Since only part of the material below is wanted, output exactly the lines from the one with "This is the" up to and including the one with "structure tokens, strides".
--------------------------------------------------
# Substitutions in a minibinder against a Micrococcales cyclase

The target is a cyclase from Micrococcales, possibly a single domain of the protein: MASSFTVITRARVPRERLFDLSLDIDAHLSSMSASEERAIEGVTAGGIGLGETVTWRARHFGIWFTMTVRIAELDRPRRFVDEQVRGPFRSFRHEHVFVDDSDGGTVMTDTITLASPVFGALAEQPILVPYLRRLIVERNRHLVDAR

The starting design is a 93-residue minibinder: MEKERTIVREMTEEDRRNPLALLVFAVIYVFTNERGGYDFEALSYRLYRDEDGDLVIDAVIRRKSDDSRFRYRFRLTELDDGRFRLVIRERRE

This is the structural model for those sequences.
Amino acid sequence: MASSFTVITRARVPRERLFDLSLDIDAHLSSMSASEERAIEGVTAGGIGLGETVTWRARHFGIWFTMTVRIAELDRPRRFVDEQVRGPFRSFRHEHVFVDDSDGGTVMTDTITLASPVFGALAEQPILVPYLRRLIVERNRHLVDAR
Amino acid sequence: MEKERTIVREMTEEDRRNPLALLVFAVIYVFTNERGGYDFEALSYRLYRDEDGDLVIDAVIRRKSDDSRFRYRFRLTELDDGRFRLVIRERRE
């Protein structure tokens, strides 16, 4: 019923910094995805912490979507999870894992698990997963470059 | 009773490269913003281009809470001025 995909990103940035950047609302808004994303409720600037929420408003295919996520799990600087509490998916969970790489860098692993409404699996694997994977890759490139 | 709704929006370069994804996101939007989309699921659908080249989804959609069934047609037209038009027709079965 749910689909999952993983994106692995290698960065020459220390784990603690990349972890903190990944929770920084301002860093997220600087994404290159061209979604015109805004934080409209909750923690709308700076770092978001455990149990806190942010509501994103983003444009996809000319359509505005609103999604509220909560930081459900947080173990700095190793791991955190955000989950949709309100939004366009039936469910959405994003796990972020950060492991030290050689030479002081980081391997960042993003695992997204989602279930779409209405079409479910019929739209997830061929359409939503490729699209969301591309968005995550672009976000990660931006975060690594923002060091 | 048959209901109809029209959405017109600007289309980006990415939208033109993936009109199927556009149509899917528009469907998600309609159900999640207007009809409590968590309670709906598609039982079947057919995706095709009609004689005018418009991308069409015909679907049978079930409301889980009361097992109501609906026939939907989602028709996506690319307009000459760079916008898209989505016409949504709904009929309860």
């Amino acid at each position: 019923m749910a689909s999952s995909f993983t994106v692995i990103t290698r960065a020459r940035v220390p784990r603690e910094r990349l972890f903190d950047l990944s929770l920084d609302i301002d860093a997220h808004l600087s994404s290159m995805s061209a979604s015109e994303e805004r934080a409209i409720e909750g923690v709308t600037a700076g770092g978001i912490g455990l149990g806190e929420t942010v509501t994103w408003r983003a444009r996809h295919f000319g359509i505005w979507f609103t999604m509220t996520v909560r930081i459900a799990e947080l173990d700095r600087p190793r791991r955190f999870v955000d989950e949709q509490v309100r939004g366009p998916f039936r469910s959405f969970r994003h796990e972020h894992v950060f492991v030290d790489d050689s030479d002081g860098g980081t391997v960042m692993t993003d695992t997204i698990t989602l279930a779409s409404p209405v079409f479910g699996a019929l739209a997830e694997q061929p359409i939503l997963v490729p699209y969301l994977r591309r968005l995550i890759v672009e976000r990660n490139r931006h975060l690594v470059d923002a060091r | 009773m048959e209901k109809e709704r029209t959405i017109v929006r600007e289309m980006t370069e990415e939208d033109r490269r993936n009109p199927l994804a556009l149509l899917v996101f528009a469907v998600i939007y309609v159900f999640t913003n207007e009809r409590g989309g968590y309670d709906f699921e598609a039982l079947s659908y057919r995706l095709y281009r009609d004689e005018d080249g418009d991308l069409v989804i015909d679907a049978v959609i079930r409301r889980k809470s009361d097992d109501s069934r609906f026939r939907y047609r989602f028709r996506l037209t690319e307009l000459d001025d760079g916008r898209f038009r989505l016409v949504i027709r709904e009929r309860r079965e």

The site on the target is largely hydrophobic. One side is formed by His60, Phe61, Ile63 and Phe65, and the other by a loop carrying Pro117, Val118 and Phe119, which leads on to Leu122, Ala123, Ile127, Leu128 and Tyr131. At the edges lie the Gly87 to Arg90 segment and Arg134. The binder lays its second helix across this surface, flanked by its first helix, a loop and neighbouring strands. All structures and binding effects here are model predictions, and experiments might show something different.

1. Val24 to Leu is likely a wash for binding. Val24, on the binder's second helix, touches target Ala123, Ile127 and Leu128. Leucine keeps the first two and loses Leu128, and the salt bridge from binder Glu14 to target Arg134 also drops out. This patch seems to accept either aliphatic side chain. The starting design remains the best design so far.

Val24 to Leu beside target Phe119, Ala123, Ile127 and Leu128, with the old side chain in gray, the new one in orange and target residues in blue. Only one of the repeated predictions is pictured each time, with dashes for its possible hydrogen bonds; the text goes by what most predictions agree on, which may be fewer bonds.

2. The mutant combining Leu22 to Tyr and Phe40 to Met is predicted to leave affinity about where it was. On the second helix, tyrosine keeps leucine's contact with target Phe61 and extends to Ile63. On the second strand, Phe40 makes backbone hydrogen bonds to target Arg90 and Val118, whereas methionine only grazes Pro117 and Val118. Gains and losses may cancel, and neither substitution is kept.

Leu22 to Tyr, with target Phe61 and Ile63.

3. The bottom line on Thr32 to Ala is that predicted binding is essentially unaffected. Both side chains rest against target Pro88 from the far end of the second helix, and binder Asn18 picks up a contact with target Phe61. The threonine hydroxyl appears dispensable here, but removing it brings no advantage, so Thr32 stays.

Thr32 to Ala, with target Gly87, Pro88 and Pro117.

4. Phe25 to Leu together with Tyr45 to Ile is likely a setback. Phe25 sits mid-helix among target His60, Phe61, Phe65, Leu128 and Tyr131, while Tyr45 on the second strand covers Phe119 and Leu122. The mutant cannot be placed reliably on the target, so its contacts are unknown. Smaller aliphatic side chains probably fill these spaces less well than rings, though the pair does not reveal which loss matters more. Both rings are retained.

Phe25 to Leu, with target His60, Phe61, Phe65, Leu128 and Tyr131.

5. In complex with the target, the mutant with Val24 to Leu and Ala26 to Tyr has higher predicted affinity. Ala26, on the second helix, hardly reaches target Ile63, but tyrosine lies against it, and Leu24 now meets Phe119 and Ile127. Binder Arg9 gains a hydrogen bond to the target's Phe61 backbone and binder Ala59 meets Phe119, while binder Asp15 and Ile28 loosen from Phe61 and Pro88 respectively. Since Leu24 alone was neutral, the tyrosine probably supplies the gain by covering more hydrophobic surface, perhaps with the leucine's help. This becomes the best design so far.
--------------------------------------------------
## SOLUTION TO THE PROBLEM
This is the structural model for those sequences.
Amino acid sequence: MASSFTVITRARVPRERLFDLSLDIDAHLSSMSASEERAIEGVTAGGIGLGETVTWRARHFGIWFTMTVRIAELDRPRRFVDEQVRGPFRSFRHEHVFVDDSDGGTVMTDTITLASPVFGALAEQPILVPYLRRLIVERNRHLVDAR
Amino acid sequence: MEKERTIVREMTEEDRRNPLALLVFAVIYVFTNERGGYDFEALSYRLYRDEDGDLVIDAVIRRKSDDSRFRYRFRLTELDDGRFRLVIRERRE
């Protein structure tokens, strides 16, 4: 019923910094995805912490979507999870894992698990997963470059 | 009773490269913003281009809470001025 995909990103940035950047609302808004994303409720600037929420408003295919996520799990600087509490998916969970790489860098692993409404699996694997994977890759490139 | 709704929006370069994804996101939007989309699921659908080249989804959609069934047609037209038009027709079965 749910689909999952993983994106692995290698960065020459220390784990603690990349972890903190990944929770920084301002860093997220600087994404290159061209979604015109805004934080409209909750923690709308700076770092978001455990149990806190942010509501994103983003444009996809000319359509505005609103999604509220909560930081459900947080173990700095190793791991955190955000989950949709309100939004366009039936469910959405994003796990972020950060492991030290050689030479002081980081391997960042993003695992997204989602279930779409209405079409479910019929739209997830061929359409939503490729699209969301591309968005995550672009976000990660931006975060690594923002060091 | 048959209901109809029209959405017109600007289309980006990415939208033109993936009109199927556009149509899917528009469907998600309609159900999640207007009809409590968590309670709906598609039982079947057919995706095709009609004689005018418009991308069409015909679907049978079930409301889980009361097992109501609906026939939907989602028709996506690319307009000459760079916008898209989505016409949504709904009929309860």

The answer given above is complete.